[Collection entries]

- Opening Delimiter -

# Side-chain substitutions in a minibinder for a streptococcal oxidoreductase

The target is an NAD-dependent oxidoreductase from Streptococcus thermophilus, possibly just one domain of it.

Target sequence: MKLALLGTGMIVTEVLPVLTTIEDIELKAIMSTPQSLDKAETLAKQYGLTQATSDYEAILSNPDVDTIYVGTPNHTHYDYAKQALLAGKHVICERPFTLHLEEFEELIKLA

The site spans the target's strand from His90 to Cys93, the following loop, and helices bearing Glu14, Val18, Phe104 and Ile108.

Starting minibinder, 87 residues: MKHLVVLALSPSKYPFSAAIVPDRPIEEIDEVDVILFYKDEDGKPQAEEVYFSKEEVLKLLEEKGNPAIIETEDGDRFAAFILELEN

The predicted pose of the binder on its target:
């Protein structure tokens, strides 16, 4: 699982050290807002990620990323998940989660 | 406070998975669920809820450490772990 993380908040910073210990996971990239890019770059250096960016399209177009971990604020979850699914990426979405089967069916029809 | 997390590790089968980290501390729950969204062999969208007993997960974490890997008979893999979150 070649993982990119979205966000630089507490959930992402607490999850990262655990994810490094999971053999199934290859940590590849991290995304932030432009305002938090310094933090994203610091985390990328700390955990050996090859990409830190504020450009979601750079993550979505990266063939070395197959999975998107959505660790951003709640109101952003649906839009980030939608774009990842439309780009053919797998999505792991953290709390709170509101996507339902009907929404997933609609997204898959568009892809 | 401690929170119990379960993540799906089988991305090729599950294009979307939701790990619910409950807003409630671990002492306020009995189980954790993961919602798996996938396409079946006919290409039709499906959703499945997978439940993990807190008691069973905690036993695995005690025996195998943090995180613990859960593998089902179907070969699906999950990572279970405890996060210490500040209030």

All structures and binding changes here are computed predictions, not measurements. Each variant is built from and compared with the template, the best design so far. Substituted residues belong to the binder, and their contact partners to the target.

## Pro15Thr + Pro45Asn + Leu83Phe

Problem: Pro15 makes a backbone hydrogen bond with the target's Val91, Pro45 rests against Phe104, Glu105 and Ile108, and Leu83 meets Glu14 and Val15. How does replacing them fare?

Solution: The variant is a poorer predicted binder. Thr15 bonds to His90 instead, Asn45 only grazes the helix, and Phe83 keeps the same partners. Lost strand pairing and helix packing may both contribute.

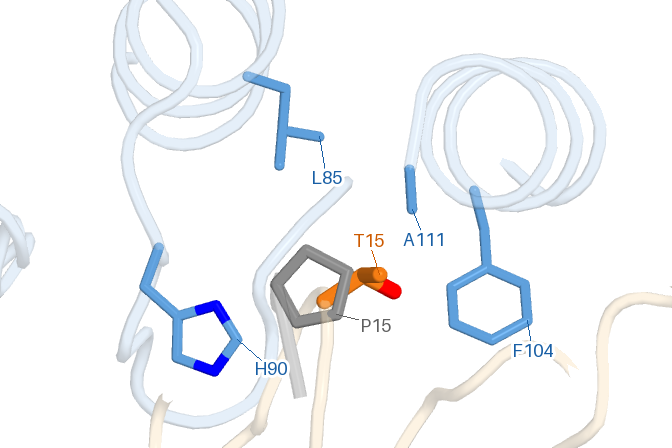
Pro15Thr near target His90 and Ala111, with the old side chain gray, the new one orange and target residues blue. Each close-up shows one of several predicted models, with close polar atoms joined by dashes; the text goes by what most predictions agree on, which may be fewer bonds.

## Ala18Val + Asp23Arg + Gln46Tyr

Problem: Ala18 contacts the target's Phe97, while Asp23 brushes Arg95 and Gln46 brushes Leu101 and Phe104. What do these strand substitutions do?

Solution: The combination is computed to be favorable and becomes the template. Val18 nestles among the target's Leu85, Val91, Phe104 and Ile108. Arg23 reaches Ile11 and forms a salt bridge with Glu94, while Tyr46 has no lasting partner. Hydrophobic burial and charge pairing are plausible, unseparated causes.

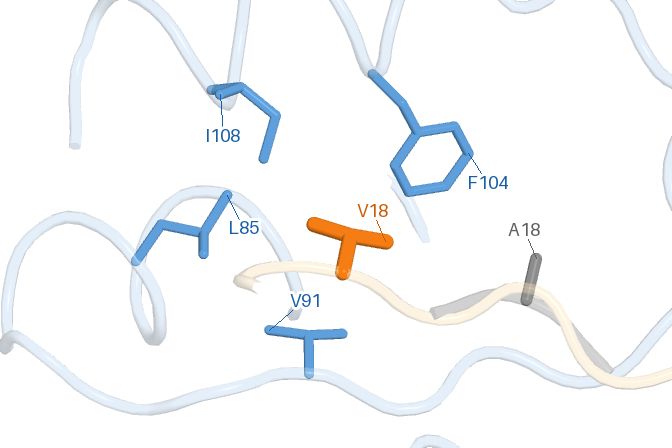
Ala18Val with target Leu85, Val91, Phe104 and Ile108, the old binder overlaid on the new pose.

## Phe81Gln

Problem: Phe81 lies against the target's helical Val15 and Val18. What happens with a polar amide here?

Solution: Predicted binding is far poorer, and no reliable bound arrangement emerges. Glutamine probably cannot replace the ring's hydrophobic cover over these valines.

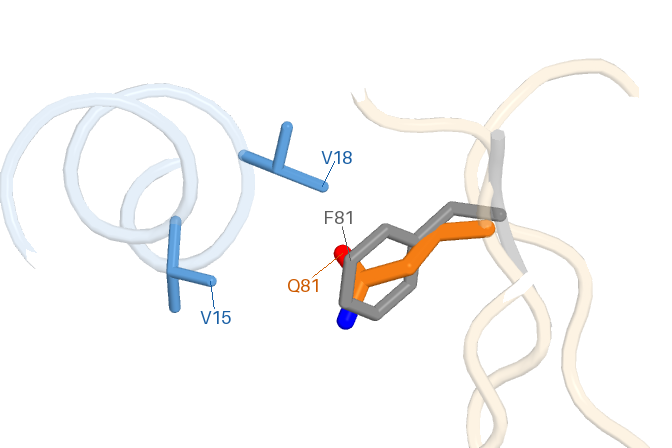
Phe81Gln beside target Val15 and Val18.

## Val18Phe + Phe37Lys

- Closing Delimiter -
- Opening Delimiter -

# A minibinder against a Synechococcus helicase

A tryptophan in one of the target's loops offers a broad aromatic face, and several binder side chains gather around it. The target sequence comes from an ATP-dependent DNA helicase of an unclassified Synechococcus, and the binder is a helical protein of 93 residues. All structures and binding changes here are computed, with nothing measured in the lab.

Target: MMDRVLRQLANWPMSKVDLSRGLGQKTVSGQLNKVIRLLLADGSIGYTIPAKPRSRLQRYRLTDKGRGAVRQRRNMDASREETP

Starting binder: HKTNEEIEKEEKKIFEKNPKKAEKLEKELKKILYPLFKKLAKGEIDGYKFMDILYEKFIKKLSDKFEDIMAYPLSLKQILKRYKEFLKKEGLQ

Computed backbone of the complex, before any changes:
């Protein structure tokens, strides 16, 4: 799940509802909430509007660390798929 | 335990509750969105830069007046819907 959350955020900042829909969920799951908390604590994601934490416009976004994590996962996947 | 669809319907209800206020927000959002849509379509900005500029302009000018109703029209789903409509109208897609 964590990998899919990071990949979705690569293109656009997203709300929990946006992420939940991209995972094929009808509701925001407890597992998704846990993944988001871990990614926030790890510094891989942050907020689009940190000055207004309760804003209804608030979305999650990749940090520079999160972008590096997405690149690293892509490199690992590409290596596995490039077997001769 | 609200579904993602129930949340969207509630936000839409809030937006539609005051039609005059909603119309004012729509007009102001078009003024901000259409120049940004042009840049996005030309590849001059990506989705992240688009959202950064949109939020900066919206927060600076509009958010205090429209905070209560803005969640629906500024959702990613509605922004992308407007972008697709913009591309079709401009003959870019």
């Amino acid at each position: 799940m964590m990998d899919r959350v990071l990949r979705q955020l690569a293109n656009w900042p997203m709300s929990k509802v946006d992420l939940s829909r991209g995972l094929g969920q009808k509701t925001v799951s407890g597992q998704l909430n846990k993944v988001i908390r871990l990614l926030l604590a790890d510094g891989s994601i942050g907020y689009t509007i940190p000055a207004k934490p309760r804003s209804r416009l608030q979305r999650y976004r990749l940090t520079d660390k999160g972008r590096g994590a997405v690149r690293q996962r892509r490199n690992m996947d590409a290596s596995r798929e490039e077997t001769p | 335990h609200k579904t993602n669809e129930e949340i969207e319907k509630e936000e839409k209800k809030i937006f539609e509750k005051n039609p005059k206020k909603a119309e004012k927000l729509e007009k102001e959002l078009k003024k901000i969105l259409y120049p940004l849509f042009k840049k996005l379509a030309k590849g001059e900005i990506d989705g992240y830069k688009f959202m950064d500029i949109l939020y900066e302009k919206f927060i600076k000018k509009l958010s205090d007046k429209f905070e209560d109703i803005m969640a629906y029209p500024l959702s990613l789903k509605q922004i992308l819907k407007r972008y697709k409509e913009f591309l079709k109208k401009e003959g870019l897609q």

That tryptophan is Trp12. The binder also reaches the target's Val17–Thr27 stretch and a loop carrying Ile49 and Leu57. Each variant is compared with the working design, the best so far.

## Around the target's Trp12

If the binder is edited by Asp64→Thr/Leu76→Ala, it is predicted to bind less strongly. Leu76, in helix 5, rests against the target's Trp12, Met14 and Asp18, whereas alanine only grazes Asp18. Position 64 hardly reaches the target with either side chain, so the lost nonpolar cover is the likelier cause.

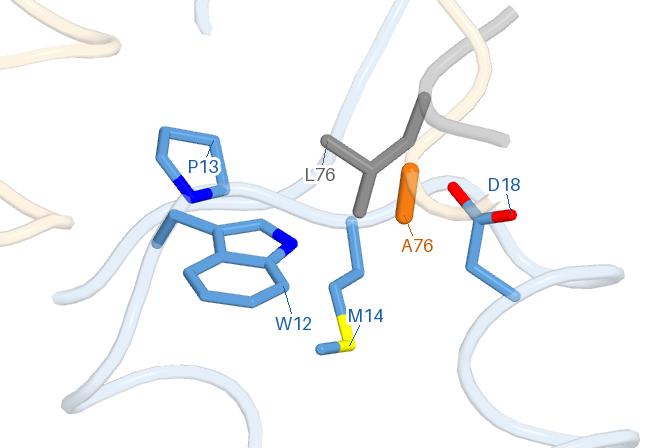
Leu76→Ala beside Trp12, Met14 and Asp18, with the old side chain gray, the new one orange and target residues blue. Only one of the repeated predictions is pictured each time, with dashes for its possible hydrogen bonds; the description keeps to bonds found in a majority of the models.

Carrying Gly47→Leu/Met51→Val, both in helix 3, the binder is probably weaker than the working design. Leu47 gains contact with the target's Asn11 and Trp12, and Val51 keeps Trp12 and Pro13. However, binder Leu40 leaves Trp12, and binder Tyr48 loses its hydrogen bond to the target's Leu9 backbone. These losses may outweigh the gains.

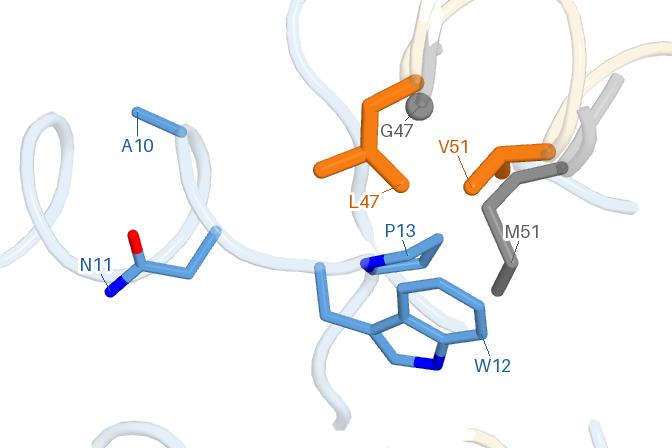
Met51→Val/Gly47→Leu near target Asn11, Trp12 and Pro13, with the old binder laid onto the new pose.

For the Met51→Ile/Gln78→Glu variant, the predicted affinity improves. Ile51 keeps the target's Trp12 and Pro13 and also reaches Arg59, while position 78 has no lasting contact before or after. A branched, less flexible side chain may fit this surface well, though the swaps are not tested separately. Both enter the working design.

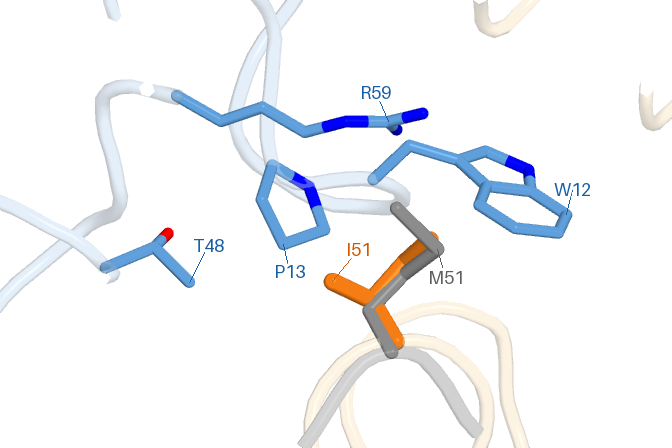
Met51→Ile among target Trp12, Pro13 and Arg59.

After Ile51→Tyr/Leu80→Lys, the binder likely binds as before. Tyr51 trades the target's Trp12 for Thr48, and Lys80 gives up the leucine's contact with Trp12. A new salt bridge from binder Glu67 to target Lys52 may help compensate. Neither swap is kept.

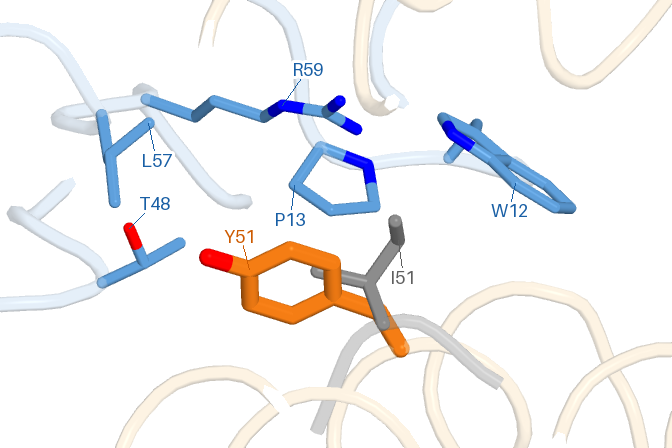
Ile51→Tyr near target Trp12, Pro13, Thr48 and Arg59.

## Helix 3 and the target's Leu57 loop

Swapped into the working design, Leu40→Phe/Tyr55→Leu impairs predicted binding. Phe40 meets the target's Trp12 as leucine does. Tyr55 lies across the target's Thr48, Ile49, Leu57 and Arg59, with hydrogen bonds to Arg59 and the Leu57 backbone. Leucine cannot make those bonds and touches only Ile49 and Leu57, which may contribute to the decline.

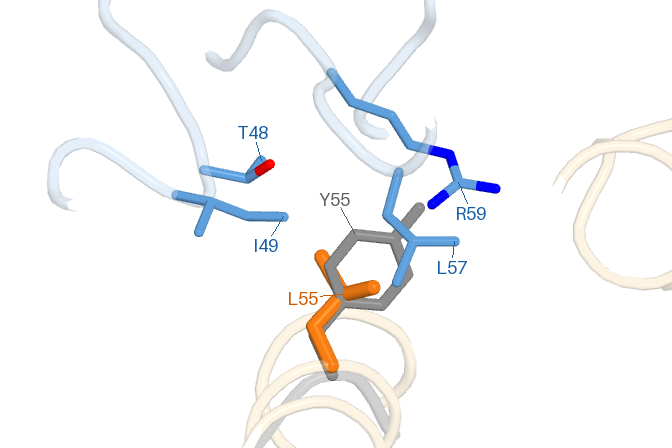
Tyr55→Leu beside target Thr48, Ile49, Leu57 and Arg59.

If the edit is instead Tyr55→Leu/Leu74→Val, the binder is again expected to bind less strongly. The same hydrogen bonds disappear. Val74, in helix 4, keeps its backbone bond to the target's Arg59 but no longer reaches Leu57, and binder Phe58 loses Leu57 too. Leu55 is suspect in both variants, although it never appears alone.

- Closing Delimiter -
- Opening Delimiter -

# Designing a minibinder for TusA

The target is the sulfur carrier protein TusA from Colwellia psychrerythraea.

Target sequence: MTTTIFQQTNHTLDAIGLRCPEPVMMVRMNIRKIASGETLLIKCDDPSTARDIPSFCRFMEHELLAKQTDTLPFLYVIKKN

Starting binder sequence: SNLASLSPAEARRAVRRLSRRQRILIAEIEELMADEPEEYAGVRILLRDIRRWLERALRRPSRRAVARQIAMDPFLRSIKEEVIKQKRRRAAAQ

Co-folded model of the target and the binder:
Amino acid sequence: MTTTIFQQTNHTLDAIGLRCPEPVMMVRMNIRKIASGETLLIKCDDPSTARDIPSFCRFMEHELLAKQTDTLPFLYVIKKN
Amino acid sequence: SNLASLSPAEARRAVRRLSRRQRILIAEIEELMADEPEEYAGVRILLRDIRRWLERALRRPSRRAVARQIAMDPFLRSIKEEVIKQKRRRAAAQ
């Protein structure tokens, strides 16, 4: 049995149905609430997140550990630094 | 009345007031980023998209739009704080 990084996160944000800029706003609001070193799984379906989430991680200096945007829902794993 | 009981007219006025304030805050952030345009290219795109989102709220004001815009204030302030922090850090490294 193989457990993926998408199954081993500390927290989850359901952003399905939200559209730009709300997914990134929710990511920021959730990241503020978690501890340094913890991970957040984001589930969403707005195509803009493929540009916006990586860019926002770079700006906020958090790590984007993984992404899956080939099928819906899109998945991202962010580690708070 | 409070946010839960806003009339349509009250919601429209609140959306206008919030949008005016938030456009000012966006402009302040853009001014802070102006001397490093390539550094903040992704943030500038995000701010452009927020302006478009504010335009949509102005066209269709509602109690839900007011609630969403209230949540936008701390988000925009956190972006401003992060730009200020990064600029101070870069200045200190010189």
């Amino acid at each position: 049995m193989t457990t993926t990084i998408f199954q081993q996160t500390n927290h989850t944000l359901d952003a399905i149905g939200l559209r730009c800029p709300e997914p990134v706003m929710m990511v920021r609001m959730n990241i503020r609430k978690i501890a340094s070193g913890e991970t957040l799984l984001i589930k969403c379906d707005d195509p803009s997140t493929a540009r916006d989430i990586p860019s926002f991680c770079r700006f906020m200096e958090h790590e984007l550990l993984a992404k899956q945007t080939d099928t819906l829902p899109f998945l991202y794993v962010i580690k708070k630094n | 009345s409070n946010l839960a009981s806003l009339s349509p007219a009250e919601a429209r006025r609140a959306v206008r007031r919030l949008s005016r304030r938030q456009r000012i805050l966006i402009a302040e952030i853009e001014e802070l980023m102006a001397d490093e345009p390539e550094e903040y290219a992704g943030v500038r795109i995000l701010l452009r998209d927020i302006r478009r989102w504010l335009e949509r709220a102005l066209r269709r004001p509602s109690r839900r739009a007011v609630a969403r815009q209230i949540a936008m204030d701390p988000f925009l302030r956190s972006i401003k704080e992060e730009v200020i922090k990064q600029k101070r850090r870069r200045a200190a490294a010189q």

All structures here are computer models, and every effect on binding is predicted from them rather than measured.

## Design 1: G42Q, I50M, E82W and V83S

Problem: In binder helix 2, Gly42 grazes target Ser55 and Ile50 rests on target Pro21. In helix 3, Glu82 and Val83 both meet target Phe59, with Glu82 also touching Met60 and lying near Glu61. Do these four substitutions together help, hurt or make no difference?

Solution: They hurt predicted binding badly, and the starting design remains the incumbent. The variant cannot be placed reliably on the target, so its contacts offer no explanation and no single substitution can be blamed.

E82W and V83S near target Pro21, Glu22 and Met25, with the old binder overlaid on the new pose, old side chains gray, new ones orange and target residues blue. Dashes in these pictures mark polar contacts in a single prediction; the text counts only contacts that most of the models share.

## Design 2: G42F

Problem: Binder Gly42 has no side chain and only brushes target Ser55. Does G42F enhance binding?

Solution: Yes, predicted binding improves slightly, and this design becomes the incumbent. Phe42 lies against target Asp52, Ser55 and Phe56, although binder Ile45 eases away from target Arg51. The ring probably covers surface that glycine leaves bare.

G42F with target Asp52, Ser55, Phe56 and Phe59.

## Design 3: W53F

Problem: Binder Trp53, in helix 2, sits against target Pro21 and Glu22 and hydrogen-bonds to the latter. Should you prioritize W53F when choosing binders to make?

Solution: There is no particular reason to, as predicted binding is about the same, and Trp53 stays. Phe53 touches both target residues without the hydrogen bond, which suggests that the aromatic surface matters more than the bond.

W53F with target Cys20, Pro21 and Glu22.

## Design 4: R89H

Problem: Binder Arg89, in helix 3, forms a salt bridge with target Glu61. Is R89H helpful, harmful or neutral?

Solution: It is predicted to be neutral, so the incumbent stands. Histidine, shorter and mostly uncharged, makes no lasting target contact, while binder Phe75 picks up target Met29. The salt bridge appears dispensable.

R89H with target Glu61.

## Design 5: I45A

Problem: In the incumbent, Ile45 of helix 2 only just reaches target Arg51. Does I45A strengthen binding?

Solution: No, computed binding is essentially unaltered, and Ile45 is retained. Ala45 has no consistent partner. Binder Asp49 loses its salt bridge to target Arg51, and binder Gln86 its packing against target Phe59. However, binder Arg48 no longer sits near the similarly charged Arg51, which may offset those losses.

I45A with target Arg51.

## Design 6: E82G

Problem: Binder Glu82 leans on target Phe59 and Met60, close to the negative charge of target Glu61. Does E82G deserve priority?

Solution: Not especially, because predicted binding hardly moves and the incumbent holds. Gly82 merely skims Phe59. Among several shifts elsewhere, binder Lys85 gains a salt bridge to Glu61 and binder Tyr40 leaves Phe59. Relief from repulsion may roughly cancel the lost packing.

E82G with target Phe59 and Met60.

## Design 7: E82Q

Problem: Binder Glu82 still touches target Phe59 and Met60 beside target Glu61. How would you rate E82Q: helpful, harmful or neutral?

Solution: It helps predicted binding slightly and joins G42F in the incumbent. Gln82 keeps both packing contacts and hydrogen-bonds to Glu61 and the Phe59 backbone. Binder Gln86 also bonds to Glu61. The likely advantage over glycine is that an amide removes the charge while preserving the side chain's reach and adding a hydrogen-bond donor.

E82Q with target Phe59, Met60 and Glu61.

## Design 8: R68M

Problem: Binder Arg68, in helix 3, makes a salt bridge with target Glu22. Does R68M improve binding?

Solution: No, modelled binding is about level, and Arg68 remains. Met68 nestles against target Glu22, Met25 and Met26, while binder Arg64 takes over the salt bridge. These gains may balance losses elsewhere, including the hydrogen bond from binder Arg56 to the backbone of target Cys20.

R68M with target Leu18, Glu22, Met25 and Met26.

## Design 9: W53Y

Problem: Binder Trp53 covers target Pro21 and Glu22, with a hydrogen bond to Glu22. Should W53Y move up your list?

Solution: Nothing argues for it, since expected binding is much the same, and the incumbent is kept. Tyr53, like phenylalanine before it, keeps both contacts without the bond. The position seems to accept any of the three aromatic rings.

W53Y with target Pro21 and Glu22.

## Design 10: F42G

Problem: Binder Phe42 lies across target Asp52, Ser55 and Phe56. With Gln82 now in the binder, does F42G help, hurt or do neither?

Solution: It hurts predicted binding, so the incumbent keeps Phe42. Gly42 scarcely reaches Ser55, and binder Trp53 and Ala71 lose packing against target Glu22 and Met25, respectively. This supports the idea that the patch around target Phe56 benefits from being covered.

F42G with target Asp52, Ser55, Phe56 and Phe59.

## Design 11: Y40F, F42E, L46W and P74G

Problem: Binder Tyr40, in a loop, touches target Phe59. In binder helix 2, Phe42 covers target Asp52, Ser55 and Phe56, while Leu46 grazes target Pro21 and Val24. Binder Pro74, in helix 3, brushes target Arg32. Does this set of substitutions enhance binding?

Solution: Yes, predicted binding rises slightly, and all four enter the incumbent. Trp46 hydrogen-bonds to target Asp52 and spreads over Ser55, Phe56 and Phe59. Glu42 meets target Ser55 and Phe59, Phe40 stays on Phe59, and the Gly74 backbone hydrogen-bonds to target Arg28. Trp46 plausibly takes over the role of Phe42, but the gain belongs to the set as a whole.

- Closing Delimiter -

Output the lines above between the one holding "## Design 6: E82G" and the one holding "## Design 8: R68M", inclusive, with nothing before or after them.

- **The completed task**:
## Design 6: E82G

Problem: Binder Glu82 leans on target Phe59 and Met60, close to the negative charge of target Glu61. Does E82G deserve priority?

Solution: Not especially, because predicted binding hardly moves and the incumbent holds. Gly82 merely skims Phe59. Among several shifts elsewhere, binder Lys85 gains a salt bridge to Glu61 and binder Tyr40 leaves Phe59. Relief from repulsion may roughly cancel the lost packing.

E82G with target Phe59 and Met60.

## Design 7: E82Q

Problem: Binder Glu82 still touches target Phe59 and Met60 beside target Glu61. How would you rate E82Q: helpful, harmful or neutral?

Solution: It helps predicted binding slightly and joins G42F in the incumbent. Gln82 keeps both packing contacts and hydrogen-bonds to Glu61 and the Phe59 backbone. Binder Gln86 also bonds to Glu61. The likely advantage over glycine is that an amide removes the charge while preserving the side chain's reach and adding a hydrogen-bond donor.

E82Q with target Phe59, Met60 and Glu61.

## Design 8: R68M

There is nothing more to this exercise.